GOAL OF THE EXERCISE ->
Wherever the line with "Close-up of S33->L, with" sits in the listing below, transcribe from it up to and including the line with "S50 lies at", exactly, and leave the remaining lines out.

TASK MATERIAL ->

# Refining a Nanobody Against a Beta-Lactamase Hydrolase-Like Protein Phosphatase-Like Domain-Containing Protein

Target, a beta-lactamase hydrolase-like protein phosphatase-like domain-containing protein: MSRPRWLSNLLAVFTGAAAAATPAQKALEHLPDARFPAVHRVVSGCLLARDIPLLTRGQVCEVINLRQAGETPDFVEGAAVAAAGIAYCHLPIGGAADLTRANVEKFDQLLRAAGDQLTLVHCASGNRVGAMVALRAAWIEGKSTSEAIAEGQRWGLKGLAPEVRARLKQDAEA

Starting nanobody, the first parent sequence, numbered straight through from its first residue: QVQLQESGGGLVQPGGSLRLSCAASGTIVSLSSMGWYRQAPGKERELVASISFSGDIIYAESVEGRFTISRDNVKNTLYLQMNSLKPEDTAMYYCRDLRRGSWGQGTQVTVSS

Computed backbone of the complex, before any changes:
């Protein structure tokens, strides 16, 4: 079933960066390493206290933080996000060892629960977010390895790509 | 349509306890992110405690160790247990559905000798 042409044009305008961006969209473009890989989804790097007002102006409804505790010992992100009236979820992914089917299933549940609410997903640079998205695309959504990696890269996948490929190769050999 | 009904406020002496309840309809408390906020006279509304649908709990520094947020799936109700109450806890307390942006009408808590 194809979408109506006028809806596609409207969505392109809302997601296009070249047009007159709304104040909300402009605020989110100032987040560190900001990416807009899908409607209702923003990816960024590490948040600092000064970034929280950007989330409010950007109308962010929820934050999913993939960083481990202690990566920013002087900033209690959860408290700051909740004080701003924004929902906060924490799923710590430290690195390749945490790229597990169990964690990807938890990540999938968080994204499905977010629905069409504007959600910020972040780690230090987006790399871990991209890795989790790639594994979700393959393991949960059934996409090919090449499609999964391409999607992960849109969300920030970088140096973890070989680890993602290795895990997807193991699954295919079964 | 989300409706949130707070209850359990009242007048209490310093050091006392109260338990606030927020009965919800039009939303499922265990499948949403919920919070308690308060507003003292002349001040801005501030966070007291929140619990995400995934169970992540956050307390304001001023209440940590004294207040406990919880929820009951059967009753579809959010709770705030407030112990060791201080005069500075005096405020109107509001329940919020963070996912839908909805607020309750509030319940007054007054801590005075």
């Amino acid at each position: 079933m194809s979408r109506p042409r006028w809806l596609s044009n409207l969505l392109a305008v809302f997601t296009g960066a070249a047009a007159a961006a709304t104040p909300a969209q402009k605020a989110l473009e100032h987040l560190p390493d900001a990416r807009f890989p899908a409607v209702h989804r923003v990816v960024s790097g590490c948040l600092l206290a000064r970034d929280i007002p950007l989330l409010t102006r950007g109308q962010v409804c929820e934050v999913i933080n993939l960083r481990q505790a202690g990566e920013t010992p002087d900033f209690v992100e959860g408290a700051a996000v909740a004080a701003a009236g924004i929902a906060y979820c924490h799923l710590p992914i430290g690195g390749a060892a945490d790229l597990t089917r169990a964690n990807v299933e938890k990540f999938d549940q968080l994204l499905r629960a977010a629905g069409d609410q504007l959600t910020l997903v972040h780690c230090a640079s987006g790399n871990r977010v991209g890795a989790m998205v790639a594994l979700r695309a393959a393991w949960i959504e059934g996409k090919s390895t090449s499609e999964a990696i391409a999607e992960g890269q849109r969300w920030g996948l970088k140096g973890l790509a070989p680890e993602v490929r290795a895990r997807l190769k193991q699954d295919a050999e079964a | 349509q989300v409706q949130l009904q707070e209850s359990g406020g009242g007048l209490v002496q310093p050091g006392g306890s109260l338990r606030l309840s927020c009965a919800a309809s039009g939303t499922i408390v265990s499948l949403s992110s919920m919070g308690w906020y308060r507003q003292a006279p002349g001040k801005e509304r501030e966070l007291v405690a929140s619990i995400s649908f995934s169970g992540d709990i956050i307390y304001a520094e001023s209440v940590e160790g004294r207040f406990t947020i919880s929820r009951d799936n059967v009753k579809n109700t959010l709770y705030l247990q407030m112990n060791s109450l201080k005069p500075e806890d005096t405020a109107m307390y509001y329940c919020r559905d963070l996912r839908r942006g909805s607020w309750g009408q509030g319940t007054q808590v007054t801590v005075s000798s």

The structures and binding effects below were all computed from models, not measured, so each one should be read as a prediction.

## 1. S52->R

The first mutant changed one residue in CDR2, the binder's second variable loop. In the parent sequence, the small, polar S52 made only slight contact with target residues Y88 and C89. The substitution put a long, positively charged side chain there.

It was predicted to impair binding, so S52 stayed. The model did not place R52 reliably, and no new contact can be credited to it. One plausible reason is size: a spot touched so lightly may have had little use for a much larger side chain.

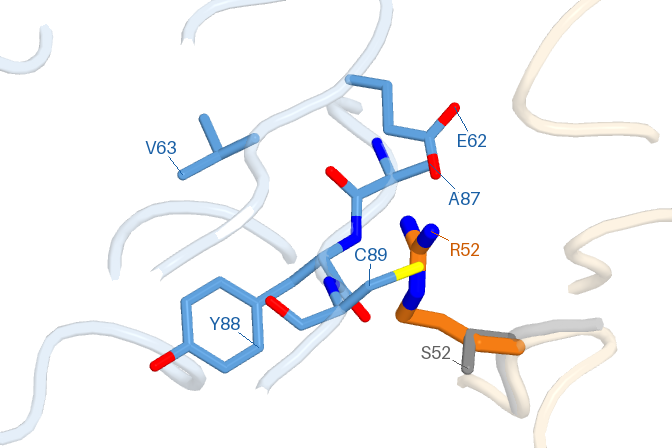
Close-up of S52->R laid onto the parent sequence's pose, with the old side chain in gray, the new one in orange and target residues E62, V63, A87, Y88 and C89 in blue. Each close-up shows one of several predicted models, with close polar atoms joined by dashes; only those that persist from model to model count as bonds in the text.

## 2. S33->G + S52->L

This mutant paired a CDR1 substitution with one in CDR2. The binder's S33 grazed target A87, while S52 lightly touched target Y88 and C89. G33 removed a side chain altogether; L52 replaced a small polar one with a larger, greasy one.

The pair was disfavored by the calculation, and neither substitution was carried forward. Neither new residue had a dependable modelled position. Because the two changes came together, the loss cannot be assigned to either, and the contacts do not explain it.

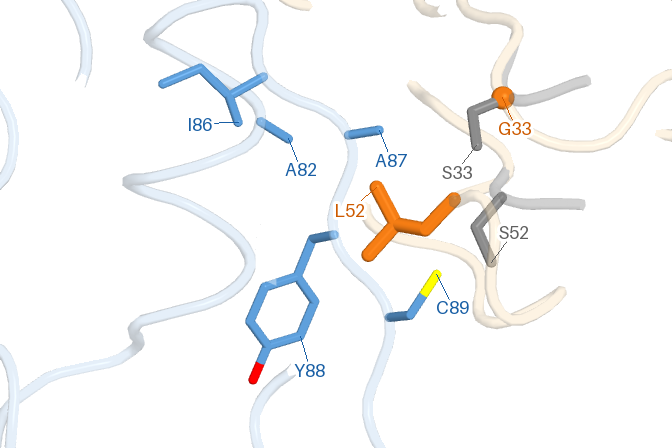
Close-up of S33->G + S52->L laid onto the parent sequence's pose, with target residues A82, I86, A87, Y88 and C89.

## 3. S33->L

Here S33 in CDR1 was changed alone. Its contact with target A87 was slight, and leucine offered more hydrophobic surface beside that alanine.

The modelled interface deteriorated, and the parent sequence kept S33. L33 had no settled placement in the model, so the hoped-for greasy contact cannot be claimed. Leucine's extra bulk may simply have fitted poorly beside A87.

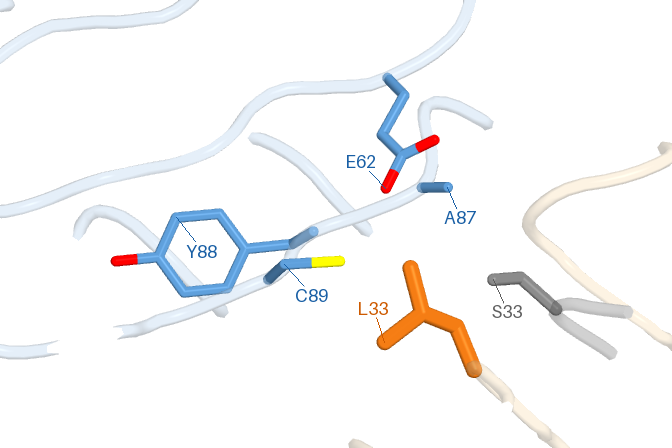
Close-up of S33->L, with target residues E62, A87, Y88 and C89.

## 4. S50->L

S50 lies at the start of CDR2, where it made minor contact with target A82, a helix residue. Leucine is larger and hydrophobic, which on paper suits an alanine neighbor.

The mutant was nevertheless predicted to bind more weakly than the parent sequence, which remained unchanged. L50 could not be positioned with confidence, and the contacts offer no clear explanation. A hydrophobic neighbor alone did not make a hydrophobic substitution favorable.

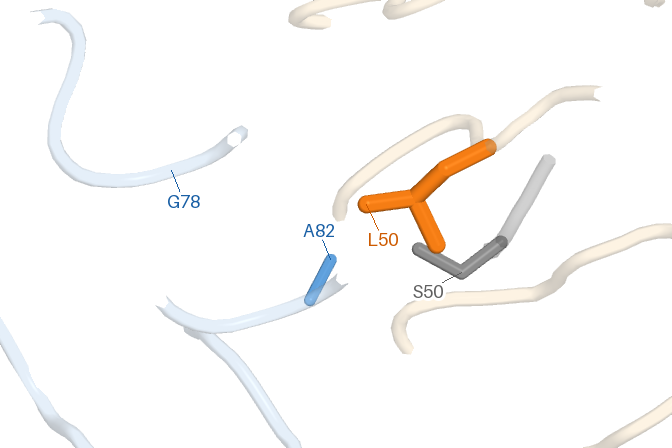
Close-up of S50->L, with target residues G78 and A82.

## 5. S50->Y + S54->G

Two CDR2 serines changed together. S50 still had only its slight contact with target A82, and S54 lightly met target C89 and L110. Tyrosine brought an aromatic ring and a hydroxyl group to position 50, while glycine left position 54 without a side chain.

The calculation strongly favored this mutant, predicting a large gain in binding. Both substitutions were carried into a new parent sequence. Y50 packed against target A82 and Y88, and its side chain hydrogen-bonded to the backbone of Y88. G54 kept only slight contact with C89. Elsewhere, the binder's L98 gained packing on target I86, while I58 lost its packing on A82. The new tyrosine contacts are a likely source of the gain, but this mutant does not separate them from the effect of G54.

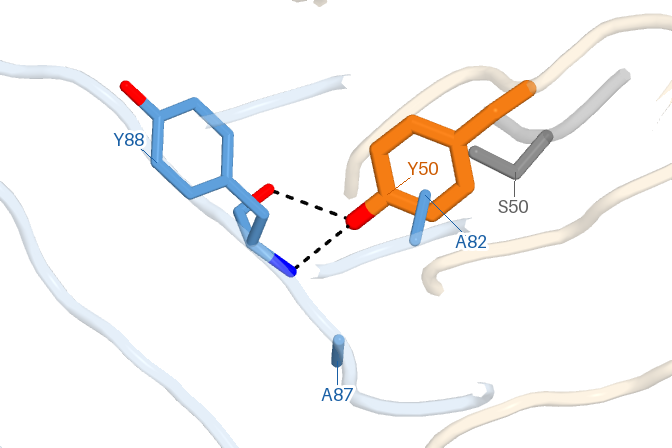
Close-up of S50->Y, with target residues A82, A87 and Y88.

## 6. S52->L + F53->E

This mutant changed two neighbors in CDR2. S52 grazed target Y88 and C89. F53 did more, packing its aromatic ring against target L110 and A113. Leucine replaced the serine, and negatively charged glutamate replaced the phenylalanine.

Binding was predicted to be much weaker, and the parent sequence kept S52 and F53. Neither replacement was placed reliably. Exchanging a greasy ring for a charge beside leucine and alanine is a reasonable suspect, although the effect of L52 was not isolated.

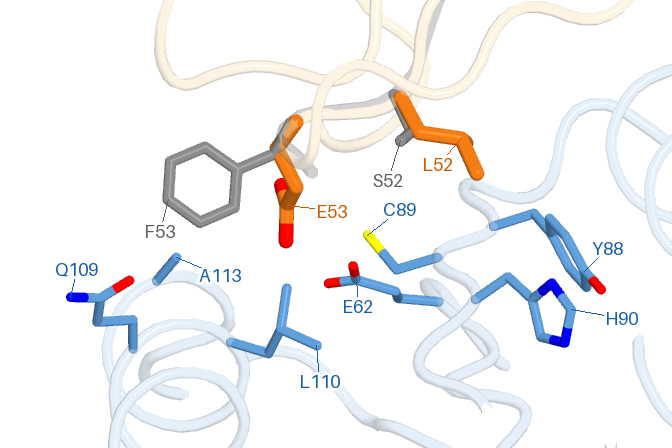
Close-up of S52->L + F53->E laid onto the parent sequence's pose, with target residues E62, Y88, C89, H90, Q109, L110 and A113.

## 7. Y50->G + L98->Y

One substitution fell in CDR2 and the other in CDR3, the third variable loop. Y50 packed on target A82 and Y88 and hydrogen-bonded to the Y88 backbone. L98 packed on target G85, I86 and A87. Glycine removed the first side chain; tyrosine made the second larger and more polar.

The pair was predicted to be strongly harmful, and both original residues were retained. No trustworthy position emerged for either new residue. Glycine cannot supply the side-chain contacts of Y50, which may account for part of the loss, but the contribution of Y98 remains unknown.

SOLUTION FOR THIS PROBLEM ->
Close-up of S33->L, with target residues E62, A87, Y88 and C89.

## 4. S50->L

S50 lies at the start of CDR2, where it made minor contact with target A82, a helix residue. Leucine is larger and hydrophobic, which on paper suits an alanine neighbor.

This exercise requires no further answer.